▼▼▼

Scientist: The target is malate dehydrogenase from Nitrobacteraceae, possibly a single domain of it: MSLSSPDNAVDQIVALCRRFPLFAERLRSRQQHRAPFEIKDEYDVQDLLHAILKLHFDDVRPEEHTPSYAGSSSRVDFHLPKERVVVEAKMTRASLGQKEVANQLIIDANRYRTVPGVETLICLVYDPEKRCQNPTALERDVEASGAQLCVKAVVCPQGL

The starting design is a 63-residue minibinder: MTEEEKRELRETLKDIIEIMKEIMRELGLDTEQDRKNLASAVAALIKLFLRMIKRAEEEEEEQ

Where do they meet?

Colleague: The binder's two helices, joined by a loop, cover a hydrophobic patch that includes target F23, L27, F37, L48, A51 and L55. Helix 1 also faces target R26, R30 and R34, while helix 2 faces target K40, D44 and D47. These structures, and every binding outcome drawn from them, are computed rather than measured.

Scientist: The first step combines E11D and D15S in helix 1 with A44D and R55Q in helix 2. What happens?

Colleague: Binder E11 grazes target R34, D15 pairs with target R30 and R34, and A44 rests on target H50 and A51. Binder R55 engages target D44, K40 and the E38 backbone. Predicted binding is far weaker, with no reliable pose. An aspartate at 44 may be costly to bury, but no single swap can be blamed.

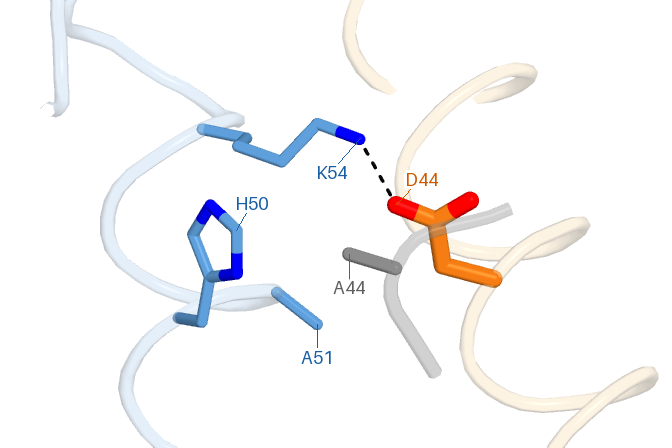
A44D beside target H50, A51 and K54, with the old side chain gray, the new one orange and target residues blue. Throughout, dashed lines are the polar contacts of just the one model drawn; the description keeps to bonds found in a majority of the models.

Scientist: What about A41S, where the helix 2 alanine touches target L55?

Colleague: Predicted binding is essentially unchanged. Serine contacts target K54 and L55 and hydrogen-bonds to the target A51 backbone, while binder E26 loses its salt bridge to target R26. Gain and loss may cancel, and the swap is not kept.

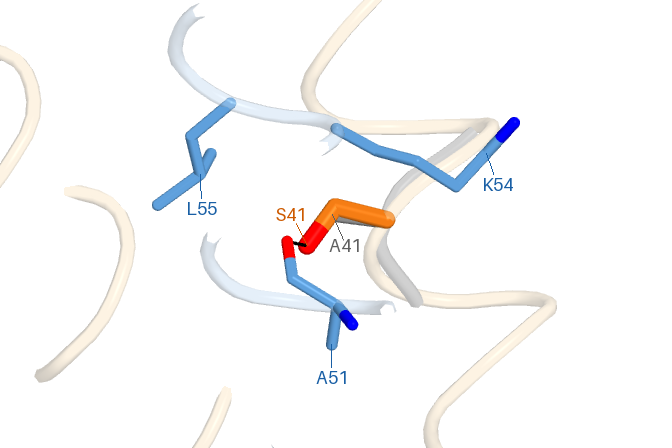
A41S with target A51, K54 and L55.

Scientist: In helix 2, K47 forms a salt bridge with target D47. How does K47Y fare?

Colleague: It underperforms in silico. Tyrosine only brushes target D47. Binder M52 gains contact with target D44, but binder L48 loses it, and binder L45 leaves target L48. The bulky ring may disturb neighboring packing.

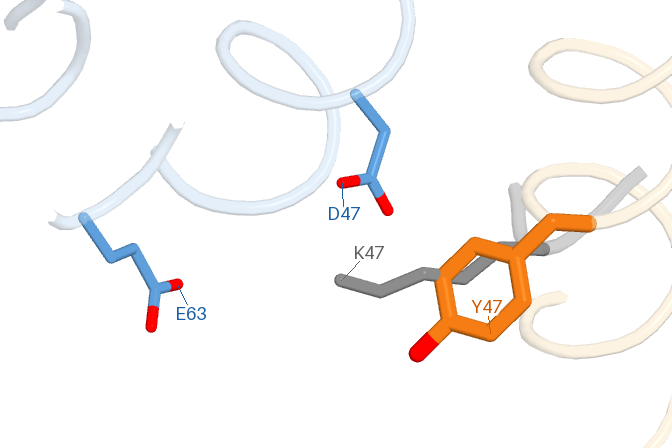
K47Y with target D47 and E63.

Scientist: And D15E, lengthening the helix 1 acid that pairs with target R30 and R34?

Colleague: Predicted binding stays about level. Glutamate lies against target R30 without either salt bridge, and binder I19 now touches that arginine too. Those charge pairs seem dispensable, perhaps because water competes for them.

▲▲▲

▶ [ACTIVITY]:
Return each full line of the entries that contains the word "from".

▶ [EXERCISE ANSWER]:
Scientist: The target is malate dehydrogenase from Nitrobacteraceae, possibly a single domain of it: MSLSSPDNAVDQIVALCRRFPLFAERLRSRQQHRAPFEIKDEYDVQDLLHAILKLHFDDVRPEEHTPSYAGSSSRVDFHLPKERVVVEAKMTRASLGQKEVANQLIIDANRYRTVPGVETLICLVYDPEKRCQNPTALERDVEASGAQLCVKAVVCPQGL
Colleague: The binder's two helices, joined by a loop, cover a hydrophobic patch that includes target F23, L27, F37, L48, A51 and L55. Helix 1 also faces target R26, R30 and R34, while helix 2 faces target K40, D44 and D47. These structures, and every binding outcome drawn from them, are computed rather than measured.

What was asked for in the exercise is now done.